WASHINGTON, DC—During a press briefing yesterday, White House press secretary Dana Perino was asked to explain the “accusation that the White House is to blame in some way, or the Bush administration policy is to blame in some way” for the current financial crisis.
Perino responded by issuing a challenge: “I would ask you to go back and look…what specific regulation did they want that we blocked? What specific regulation did we eliminate?”
The Wonk Room gladly took up the Perino challenge. Here are some of the specific regulations of the financial system that the Bush administration has eliminated:
- The Uptick Rule: In July 2007, the Securities and Exchange Commission (SEC) eliminated the “uptick rule,” which “made it hard for speculators to push the price of a stock down after betting it would fall.” As the Wonk Room noted yesterday, “since then, legions of short sellers have progressively hammered Wall Street, contributing greatly to the current stock market crisis.”
- The Net Capital Rule: In 2004, the SEC loosened the “net capital” rule, which required “that broker dealers limit their debt-to-net capital ratio to 12-to-1.” The five investment banks that qualified for an alternative rule – Bear Stearns, Lehman Brothers, Merrill Lynch, Goldman Sachs, and Morgan Stanley – were allowed “to increase their debt-to-net capital ratios, sometimes, as in the case of Merrill Lynch, to as high as 40-to-1.”
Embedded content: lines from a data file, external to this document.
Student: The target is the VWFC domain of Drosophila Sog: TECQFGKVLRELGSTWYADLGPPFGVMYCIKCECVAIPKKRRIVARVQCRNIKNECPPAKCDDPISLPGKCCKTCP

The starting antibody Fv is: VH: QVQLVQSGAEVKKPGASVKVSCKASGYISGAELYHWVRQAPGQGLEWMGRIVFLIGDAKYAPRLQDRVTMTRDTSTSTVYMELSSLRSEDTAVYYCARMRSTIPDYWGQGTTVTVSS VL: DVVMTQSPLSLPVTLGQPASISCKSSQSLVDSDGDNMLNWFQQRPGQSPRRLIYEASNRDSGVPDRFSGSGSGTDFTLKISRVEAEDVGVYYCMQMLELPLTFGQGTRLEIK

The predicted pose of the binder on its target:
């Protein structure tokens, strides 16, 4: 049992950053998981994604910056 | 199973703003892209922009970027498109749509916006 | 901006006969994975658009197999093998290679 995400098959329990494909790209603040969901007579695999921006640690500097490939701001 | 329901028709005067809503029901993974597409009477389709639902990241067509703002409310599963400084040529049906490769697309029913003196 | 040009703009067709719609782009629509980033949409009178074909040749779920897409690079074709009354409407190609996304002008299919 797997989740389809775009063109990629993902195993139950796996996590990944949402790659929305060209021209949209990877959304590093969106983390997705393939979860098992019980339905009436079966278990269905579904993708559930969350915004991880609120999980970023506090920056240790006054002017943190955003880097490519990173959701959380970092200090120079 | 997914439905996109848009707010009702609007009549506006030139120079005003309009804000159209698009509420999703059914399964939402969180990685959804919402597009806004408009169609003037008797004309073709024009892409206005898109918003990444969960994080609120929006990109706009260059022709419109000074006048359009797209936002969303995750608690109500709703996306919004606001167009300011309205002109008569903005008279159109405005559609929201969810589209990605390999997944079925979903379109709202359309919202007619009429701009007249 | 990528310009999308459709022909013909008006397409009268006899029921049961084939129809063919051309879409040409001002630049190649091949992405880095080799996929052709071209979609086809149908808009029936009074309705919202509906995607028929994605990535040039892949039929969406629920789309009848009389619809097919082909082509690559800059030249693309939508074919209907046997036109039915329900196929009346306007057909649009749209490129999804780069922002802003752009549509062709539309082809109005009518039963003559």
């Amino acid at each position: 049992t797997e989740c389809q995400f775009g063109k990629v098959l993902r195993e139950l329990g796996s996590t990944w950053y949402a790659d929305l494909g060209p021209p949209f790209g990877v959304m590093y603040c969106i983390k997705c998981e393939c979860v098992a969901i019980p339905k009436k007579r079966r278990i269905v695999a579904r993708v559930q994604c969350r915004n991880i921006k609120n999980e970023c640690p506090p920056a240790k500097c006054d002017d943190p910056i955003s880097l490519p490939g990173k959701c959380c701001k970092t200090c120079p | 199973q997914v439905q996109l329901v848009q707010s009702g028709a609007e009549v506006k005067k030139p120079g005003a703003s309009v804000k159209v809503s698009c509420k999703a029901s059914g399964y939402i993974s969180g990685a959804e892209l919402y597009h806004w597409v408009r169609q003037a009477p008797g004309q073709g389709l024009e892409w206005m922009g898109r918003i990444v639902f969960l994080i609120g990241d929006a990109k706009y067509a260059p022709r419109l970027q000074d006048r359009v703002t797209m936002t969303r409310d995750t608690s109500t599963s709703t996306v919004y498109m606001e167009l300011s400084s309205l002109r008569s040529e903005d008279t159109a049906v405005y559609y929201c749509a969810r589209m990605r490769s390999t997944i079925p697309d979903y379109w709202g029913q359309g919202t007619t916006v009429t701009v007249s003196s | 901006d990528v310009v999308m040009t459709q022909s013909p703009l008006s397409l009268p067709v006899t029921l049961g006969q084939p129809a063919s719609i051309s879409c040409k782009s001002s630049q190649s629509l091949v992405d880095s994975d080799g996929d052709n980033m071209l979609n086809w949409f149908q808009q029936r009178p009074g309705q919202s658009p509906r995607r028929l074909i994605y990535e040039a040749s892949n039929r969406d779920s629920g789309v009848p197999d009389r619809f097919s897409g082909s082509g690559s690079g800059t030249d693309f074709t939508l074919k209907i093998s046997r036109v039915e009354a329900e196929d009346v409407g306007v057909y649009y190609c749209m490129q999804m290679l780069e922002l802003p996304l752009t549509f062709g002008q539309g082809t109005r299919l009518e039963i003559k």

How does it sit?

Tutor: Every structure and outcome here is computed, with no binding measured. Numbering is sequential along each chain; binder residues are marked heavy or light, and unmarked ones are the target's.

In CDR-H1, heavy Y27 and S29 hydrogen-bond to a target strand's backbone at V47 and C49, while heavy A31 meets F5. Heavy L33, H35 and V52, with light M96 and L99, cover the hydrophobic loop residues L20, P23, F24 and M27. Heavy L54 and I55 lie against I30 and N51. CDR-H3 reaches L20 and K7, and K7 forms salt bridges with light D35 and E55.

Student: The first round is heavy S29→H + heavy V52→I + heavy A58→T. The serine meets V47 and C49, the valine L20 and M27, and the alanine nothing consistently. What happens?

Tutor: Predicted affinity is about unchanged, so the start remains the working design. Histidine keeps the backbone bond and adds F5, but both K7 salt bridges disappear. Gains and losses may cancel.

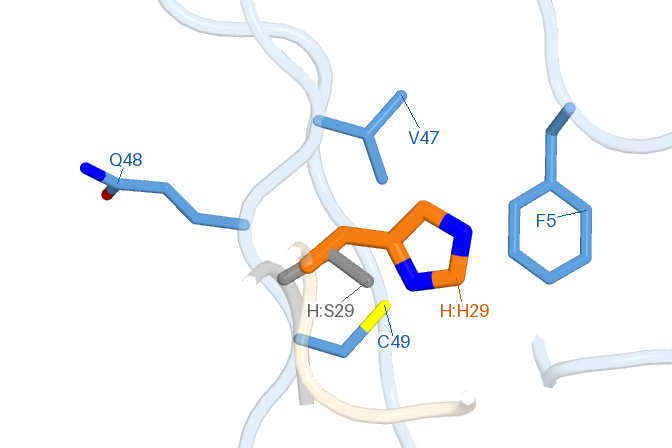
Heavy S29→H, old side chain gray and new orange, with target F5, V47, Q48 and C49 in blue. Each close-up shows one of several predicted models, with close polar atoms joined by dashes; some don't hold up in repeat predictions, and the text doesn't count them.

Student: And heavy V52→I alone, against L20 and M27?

- State Laws Against Predatory Lending: In 2003, the Office of the Comptroller of the Currency (OCC) issued regulations that exempted national banks from state laws against predatory lending. As Slate reported, “with the state laws nullified, national banks were free to engage in the sharp practices the states were hoping to stamp out.”
The Bush administration eliminated these “specific regulations,” contributing to the specific mess that the financial system is in today.